More recently, techniques have emerged to create clinical documentation templates that provide data on the author’s thought process. For example, a note template for pneumonia can be designed to offer select choices of text, rather than prompting free text entry, depending on clinical considerations such as severity of presenting symptoms, choosing from a dropdown menu of “moderate” or “severe,” or their management plan referencing consideration of pneumonia. In many cases, the choices clinicians make as they complete the template can be recorded and used as a project metric. Embedded note data elements could help a quality team track how often physicians considered a diagnosis of pneumonia when patients present with severe respiratory symptoms.
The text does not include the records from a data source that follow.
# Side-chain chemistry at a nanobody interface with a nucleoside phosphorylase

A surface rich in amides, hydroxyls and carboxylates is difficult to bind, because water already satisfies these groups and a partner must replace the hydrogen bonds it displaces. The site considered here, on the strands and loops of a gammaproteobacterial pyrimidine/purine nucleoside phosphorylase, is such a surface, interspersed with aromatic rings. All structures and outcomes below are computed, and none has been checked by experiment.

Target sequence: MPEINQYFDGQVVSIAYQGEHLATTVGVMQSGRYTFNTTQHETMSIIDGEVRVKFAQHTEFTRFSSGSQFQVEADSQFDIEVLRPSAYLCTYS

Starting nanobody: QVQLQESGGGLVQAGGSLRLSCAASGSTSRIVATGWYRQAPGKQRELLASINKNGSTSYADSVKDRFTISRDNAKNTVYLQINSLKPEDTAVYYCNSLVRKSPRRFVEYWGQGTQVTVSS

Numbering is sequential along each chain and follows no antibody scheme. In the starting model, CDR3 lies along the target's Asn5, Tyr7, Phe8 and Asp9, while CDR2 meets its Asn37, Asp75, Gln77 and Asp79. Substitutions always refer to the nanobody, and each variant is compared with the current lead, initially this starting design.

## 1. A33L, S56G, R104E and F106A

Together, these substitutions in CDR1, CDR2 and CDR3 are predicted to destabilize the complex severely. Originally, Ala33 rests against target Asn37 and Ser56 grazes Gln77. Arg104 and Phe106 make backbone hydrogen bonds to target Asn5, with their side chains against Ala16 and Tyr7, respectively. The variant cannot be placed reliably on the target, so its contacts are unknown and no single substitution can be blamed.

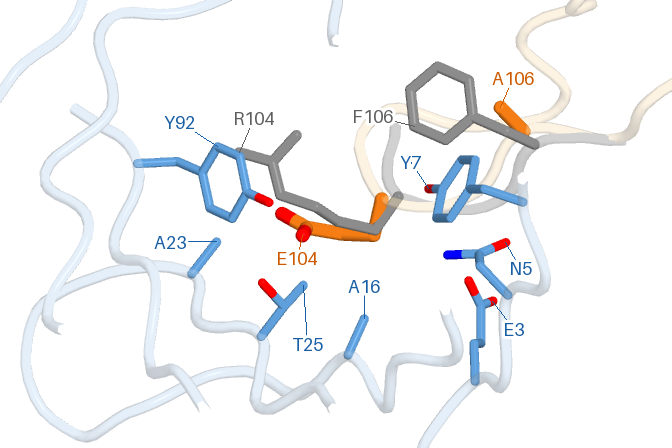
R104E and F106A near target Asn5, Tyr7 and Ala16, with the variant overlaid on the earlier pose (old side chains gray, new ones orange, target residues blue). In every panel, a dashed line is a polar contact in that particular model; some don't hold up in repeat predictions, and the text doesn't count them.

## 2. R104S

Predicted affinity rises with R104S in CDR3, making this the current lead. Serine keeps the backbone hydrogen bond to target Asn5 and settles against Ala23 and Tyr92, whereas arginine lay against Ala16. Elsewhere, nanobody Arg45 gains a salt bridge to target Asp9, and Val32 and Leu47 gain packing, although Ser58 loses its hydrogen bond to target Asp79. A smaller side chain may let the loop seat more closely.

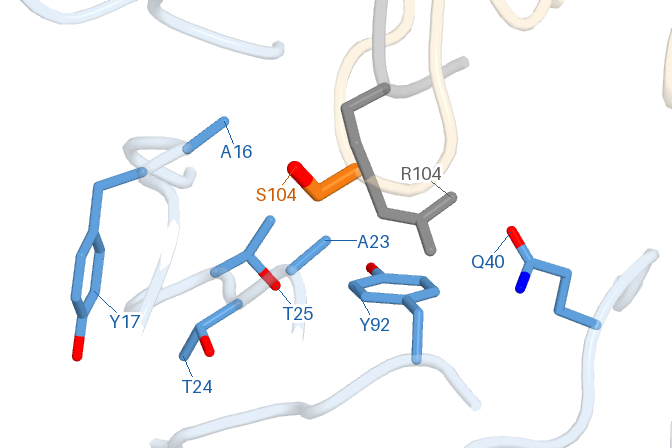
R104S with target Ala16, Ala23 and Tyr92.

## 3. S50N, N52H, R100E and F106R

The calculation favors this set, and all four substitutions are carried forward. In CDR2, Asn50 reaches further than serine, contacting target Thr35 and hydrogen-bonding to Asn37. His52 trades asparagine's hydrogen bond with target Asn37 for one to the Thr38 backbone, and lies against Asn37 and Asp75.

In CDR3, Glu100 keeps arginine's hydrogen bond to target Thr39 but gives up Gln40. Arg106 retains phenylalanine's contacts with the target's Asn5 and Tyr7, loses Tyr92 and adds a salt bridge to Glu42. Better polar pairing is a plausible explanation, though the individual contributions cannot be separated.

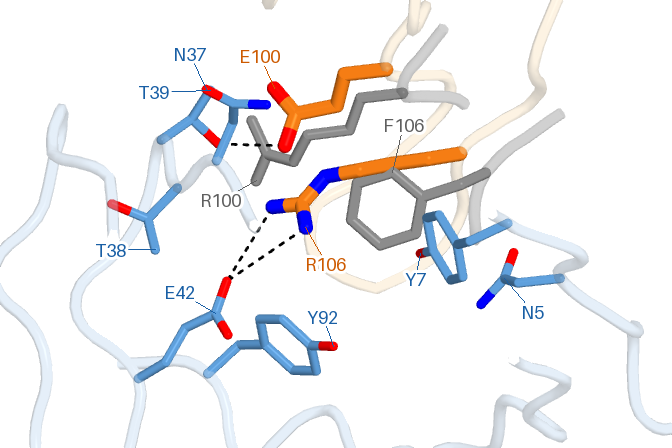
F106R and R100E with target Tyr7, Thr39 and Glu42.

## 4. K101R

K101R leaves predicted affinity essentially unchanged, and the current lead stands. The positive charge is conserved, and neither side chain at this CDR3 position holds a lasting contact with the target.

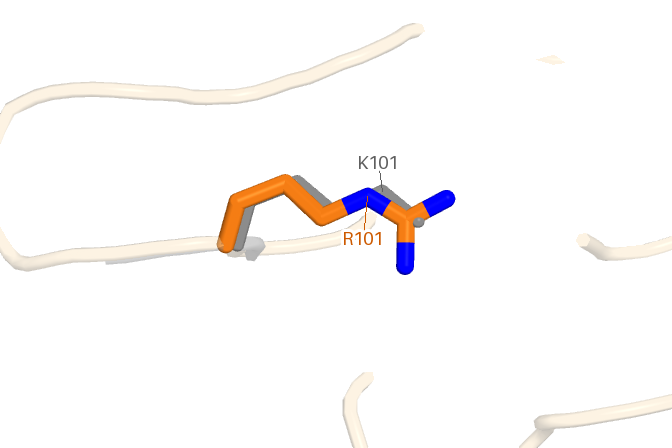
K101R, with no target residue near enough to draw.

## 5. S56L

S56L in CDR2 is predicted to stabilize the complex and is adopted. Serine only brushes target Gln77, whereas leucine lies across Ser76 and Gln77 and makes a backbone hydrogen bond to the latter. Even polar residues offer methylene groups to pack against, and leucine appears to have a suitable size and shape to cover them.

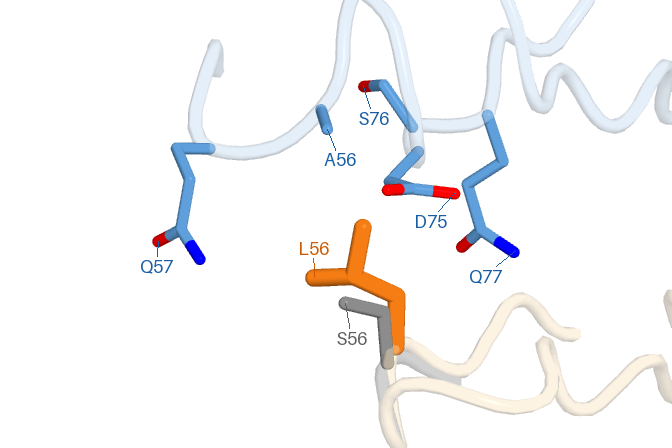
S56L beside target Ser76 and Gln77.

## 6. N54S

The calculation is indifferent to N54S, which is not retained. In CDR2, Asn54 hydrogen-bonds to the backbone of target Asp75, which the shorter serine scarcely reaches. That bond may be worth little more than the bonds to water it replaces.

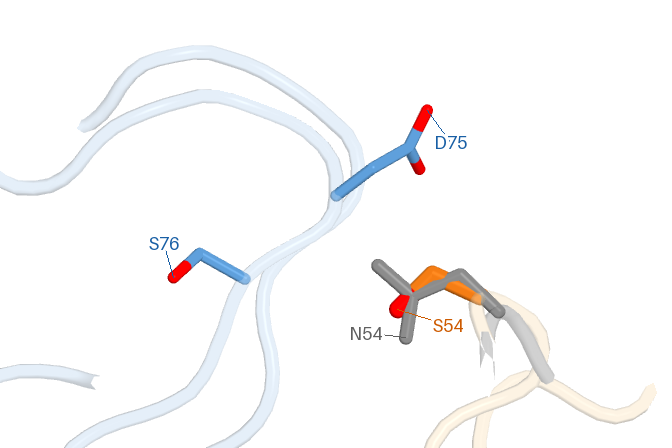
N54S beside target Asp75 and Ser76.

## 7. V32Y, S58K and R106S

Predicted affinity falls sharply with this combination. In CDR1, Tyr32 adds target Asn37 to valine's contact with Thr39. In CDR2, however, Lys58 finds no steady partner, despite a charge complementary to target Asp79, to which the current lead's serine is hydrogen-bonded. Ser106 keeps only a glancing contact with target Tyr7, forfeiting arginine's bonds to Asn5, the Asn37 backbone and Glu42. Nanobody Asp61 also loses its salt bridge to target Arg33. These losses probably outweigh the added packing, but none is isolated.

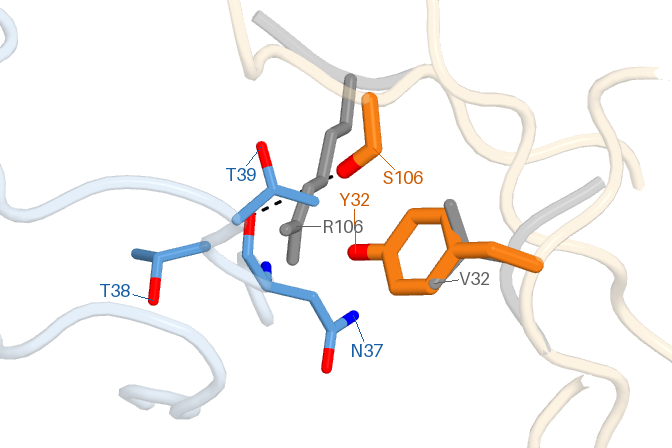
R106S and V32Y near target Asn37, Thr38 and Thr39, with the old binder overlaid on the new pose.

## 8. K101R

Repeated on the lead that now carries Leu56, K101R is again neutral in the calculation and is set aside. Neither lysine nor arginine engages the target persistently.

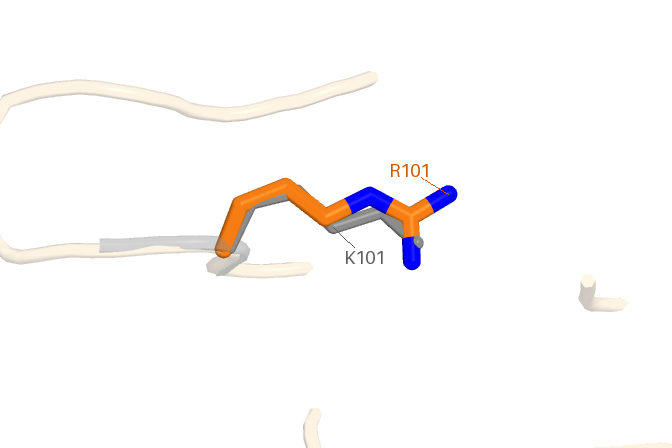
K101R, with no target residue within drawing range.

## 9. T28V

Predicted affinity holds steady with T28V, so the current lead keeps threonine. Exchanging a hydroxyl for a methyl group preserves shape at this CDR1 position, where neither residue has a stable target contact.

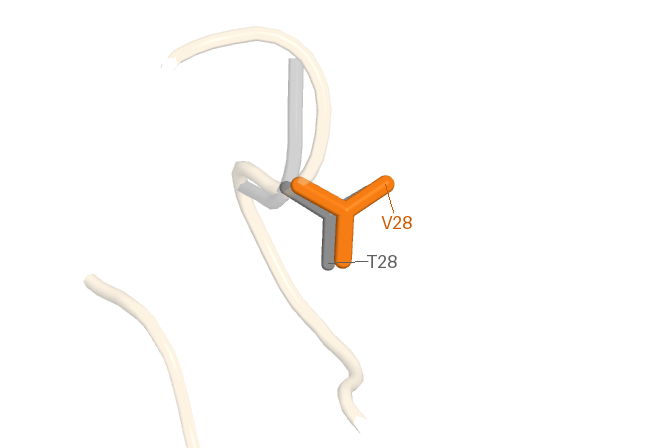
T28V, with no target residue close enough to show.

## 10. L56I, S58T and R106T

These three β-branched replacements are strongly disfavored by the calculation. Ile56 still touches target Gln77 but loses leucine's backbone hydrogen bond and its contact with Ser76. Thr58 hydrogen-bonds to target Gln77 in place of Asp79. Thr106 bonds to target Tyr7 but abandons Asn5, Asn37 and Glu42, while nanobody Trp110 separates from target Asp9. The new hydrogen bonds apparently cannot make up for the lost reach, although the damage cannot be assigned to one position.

Finally, to support continuous quality improvement efforts regarding the safety and usability of the EHR itself, informatics and quality improvement teams can now measure how clinicians are interacting with the EHR software more directly. Built-in software can monitor the time spent in a particular section of the chart, determine whether or not specific data was reviewed, or track the number of clicks spent on particular tasks. Unfortunately, this data can be quite challenging to work with. Not all EHR vendors make this data available, and when they do, it can be difficult to interpret without a deep understanding of EHR database structures. Increasingly this kind of data is being studied by informatics researchers to address systemic safety concerns that include documentation burden and alert fatigue .

Onward

The past decade of experience has illustrated the power and pitfalls of health information technology to readily implement clinical decision support interventions, including well-designed orders, order sets, alerts, and other tools to prompt or prevent targeted provider actions. Quality improvement teams can implement and enforce change quickly and broadly. EHRs support the measurement of successes and failures to support rapid-cycle change and iterative progress. With the majority of health care systems, from small private practices to large hospital networks, now using EHRs and complementary technologies, we are entering a new phase of more advanced thinking to design, use, and improve these all-encompassing systems proactively. This shift to EHRs and accompanying technologies impacts almost every facet of patient safety and quality of care. We all must bear in mind the principles of usability, mitigation of alert fatigue, and education and training to counterbalance the tendency toward automation bias and automation complacency. Technology solutions will continue to mature. Our approach to building and interacting with these systems must evolve, too, to address errors old and new.